With the warm up complete we moved onto a series of bear crawls; and while I was glowing during the sprints, the bear crawls proved just how tight my hamstrings are and how limited my mobility is. But the familiar feeling of turf against my fingertips and underneath my feet made the slight ego-blow worth it. Being on the “field” felt like coming home. The only thing missing was a rugby ball.
The next segment involved a series of velocity battle ropes, a sled, and a whole bunch of sandbags. When the Coaches (of which there were two) weren’t counting down the seconds very slowly or correcting form, they shouted encouraging phrases and cultivated a team-energy reminiscent of Friday Night Lights. Seriously, I felt like the real deal sweating my ass off and trying to make eye contact with the coaches as if to say “Put me in, Coach!”.

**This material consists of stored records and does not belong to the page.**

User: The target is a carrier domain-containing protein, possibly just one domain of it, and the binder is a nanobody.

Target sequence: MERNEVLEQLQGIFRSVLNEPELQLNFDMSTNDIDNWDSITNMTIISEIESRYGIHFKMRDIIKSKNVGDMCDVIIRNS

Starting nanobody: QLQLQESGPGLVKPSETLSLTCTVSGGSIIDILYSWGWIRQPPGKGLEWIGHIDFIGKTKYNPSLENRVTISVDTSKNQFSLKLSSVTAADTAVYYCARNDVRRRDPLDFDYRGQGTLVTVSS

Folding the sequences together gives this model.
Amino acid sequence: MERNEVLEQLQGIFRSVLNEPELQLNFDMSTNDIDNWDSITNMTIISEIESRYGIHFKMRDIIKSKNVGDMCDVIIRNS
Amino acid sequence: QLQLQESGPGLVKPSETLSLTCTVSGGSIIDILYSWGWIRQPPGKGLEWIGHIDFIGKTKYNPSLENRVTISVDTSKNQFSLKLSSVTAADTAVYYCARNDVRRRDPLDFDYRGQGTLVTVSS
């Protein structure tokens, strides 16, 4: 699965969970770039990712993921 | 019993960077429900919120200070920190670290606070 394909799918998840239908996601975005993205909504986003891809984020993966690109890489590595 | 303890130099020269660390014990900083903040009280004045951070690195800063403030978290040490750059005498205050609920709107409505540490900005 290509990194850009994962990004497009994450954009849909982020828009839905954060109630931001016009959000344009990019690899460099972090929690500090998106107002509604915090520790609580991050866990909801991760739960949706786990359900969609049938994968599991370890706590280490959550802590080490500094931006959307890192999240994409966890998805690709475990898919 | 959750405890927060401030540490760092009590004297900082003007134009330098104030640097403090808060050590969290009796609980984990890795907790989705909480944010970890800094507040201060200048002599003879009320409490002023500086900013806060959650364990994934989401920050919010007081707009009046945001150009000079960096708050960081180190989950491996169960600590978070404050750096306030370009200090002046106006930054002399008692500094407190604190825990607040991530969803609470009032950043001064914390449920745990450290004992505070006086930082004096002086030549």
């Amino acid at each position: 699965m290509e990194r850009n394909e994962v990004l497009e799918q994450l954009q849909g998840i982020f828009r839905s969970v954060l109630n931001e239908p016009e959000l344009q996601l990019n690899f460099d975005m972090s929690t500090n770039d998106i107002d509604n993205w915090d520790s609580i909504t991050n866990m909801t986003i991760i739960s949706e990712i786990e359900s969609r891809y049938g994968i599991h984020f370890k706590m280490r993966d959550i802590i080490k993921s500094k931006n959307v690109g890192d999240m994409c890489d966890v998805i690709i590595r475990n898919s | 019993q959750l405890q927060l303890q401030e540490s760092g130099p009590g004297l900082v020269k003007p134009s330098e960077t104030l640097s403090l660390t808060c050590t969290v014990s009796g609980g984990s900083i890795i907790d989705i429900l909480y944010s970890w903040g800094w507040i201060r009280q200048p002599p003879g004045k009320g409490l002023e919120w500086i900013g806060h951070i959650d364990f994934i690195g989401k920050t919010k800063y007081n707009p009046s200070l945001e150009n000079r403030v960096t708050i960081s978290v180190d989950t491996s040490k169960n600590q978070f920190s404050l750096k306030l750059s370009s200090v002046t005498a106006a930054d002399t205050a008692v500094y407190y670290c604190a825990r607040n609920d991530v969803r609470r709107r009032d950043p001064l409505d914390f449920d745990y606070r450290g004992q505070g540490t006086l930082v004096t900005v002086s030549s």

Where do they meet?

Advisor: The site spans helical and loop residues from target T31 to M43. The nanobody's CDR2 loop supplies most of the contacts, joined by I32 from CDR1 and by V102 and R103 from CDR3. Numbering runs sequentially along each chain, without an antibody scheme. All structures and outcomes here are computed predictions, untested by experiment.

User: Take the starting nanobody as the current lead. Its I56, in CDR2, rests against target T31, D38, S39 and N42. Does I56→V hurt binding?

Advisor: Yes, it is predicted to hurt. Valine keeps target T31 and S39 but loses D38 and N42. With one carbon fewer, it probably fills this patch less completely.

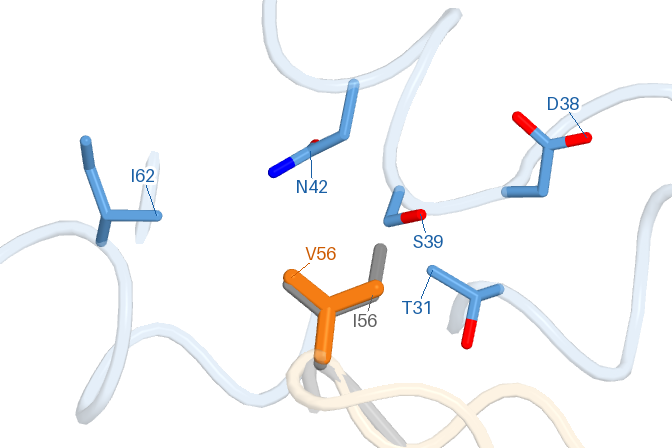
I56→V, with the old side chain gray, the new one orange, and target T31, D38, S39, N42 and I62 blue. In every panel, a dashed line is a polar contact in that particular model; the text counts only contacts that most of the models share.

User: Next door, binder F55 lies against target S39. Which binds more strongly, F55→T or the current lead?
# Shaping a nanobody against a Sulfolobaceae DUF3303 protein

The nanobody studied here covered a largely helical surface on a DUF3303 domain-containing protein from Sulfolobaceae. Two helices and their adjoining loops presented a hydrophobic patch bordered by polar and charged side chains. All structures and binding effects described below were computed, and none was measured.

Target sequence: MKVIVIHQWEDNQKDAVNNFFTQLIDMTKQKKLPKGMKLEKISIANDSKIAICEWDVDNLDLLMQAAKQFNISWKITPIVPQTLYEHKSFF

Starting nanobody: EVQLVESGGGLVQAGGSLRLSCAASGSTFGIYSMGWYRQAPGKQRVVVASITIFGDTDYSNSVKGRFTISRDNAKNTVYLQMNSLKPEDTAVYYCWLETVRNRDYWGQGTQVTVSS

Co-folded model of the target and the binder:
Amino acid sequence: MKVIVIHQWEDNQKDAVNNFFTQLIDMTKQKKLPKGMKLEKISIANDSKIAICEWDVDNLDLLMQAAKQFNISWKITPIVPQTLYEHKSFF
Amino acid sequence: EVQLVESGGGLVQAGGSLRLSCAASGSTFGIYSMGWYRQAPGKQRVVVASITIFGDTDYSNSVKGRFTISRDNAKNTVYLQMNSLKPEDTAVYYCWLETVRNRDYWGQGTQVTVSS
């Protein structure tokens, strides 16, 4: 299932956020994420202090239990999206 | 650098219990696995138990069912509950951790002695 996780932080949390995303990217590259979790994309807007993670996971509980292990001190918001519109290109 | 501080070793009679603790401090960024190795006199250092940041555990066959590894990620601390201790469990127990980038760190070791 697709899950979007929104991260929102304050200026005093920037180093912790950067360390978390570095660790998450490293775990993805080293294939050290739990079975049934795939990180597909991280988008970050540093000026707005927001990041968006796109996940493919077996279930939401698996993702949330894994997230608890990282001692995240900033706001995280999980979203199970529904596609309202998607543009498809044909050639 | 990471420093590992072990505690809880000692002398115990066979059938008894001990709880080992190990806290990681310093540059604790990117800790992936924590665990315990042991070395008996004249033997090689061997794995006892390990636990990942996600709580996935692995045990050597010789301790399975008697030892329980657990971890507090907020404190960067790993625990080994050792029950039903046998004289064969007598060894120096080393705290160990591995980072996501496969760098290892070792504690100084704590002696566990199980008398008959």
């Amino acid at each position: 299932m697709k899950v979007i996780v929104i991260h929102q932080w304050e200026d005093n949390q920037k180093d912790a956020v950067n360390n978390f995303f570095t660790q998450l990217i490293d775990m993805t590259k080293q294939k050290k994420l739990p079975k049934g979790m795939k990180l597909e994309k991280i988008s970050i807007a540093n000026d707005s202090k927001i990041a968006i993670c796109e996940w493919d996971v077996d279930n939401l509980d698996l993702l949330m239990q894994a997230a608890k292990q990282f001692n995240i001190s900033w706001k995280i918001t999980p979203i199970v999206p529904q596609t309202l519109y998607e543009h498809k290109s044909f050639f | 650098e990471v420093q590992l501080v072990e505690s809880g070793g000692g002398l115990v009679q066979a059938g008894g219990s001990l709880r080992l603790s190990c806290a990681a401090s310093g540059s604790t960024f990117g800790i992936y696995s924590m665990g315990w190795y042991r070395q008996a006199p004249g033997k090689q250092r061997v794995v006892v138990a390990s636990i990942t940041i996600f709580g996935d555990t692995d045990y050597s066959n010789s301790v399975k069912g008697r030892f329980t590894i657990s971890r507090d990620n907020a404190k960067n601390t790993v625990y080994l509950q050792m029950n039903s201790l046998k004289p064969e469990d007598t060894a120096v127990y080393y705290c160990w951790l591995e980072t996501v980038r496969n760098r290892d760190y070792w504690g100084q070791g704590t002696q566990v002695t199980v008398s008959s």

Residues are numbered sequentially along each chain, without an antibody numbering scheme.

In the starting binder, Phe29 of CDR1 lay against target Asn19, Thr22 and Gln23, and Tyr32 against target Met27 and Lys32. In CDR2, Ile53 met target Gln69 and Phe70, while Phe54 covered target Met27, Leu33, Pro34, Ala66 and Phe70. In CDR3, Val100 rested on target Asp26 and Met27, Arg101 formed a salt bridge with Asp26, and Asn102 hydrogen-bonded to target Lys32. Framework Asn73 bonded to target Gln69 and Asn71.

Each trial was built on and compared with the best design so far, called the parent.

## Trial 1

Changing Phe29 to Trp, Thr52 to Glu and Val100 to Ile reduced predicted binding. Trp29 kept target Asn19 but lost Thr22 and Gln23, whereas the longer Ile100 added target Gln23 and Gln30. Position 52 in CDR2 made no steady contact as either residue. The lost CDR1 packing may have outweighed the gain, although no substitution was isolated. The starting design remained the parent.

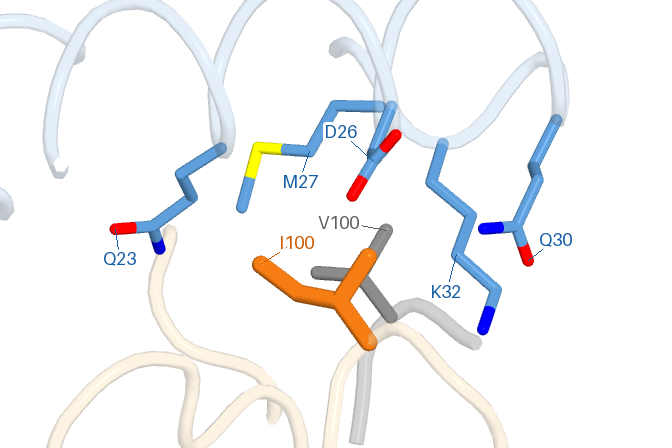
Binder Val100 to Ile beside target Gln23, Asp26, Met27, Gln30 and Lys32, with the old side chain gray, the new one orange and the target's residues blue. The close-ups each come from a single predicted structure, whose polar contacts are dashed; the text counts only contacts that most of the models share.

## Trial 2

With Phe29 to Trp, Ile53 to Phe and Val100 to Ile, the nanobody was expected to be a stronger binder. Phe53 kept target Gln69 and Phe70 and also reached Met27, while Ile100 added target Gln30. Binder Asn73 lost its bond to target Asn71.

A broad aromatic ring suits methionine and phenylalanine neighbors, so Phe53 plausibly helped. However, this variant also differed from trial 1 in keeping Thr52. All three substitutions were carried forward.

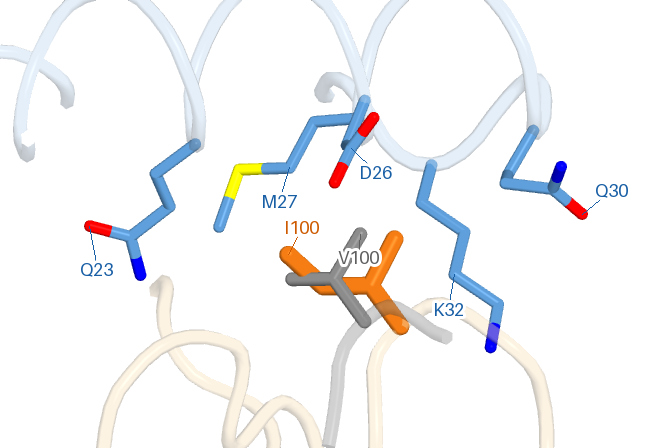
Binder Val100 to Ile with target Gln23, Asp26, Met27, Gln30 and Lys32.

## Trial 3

Truth be told, I sweat and huffed my way through the 60 minutes and at times struggled (shoutout to the bear crawls), but I loved that the sweat-session necessitated digging deep. I had to mentally be okay with being slow when I moved laterally, or clumsy when I did animal-inspired moves. The energy in the room and between the athletes made it is; the room was pulsing with team-spirit and nonstop high-fives. No great athlete survives, prospers, or succeeds without some kind of team, and Tone House knows that and cultivates the team-feel quickly.
At the end of the workout we brought it in for a cheer, peeled off our newly soaked gear, and meandered to the front of the studio for some power-focused post-workout snacks, courtesy of Celebrity Chef Michael Chernow, The Meatball Shop, Seamore’s, owner. As we stuffed our faces with egg burrito and cherry-flavored smoothies, I couldn’t help but think how damn good it felt to chow down with my new, one-day-only team after trying New York’s’ hardest workout.
Trying new workouts isn’t easy – it requires putting your ego to the side, giving into the experience of new sorts of movement, and challenging your mind and body. But saying “YES” to new workouts (and new experiences) is always worth the initial feeling of fear or case of nerves. Maybe you’ll find your new go-to HIIT class. Maybe you’ll make friends with the woman who’s mat is next to yours in pilates. Maybe you’ll just get a great sweat on and feel rejuvenated for the day. Or maybe you’ll be like me: get a great sweat on, hang out with a chill group of people, and leave well-exercised, well-fed, and smiling.